* _Work order_:
Search term "binder": work out how many lines of the data below contain it, and answer with that number alone.

[[ Provided information, beginning ]]

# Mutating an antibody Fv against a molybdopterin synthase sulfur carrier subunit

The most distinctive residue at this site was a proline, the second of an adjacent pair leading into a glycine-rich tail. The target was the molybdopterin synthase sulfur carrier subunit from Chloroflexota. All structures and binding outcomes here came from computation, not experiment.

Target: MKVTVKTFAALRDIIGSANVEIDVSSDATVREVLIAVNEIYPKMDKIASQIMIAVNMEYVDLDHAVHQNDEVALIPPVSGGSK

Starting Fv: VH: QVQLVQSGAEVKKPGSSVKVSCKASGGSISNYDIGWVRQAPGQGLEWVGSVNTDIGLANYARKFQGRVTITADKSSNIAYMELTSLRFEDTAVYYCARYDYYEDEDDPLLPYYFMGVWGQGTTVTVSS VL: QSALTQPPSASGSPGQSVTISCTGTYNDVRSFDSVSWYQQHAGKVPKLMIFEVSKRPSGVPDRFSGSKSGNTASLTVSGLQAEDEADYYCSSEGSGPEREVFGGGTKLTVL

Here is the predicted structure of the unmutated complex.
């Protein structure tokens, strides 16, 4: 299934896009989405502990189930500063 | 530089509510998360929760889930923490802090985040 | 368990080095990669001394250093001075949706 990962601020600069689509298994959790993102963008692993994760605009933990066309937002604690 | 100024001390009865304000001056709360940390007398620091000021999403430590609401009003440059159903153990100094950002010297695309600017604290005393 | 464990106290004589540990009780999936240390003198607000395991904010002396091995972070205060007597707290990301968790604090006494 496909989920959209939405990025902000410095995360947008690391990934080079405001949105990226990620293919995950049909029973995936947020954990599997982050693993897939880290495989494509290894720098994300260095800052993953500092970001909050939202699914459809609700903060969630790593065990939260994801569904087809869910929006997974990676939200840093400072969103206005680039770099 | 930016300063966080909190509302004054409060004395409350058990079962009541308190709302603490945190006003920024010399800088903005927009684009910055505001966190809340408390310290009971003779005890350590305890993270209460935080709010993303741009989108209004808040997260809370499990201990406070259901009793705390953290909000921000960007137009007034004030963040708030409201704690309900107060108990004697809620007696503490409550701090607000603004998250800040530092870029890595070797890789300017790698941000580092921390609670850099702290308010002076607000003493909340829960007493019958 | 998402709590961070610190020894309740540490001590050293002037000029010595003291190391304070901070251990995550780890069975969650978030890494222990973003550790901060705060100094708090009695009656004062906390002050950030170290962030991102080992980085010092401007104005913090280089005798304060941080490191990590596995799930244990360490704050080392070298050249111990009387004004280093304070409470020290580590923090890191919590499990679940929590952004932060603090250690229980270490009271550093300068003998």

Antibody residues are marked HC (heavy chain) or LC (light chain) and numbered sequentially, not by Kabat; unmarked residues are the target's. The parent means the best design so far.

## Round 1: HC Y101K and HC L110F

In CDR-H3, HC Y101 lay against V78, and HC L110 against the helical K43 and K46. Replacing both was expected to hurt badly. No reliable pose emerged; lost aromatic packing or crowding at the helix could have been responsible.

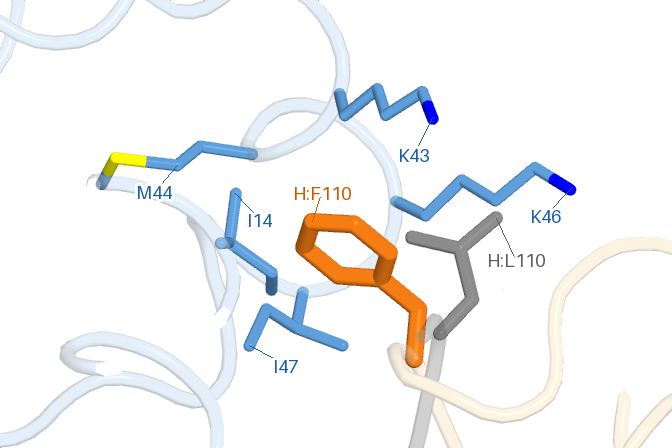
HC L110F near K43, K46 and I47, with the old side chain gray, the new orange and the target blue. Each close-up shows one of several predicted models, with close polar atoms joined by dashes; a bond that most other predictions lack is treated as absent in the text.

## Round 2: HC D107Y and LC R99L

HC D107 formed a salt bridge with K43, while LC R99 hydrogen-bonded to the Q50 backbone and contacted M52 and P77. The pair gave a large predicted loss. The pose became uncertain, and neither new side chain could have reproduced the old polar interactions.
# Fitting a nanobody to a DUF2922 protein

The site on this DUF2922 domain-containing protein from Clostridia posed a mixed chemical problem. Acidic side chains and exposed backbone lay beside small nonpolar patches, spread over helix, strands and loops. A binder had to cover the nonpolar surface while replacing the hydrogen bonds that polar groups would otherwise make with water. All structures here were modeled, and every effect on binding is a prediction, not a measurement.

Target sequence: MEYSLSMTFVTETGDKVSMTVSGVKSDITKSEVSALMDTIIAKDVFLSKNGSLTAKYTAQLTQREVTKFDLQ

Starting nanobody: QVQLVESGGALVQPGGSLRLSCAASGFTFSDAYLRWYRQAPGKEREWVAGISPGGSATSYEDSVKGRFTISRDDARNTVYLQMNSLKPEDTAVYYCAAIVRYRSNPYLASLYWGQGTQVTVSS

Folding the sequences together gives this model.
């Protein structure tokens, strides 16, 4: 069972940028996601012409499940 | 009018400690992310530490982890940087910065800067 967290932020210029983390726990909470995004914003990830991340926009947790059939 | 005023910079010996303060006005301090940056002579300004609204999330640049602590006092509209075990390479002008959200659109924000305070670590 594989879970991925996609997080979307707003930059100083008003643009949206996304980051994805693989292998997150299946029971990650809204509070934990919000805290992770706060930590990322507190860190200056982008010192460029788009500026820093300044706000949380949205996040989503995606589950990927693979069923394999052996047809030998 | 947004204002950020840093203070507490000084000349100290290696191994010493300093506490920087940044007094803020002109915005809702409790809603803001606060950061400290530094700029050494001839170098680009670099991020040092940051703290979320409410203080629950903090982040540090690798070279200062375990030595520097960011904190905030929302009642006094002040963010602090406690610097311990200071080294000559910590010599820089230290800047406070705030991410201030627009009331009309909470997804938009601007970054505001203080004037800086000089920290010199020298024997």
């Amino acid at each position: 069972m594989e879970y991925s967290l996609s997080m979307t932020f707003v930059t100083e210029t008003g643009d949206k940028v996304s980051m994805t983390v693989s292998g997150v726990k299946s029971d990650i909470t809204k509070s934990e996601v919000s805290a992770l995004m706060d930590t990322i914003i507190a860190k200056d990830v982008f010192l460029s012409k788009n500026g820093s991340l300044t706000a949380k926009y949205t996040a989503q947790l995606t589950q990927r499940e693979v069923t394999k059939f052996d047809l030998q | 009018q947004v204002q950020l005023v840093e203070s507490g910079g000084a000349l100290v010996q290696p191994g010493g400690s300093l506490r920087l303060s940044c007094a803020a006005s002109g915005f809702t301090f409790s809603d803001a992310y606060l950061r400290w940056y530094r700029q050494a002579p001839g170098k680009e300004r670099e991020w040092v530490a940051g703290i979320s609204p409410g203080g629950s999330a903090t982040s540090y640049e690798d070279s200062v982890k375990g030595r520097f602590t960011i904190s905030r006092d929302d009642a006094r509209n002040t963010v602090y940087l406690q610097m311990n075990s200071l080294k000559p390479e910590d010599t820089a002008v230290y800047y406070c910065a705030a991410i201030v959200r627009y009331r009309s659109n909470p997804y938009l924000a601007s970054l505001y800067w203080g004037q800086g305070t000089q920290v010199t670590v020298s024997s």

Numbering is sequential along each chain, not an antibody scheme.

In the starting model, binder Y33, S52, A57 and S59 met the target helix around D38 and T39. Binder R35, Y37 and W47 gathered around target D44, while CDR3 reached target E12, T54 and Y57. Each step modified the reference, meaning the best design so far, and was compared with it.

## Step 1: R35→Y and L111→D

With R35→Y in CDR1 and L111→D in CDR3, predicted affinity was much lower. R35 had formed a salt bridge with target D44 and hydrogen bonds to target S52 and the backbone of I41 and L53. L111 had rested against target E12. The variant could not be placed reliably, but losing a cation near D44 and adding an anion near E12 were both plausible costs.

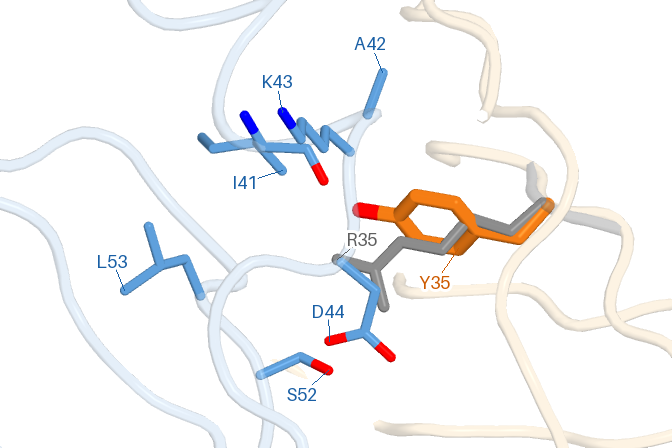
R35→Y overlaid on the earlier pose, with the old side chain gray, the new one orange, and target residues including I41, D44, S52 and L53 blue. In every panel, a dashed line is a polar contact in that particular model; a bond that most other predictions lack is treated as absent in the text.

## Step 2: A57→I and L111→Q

[[ Provided information, end ]]

* _Task solution_:
2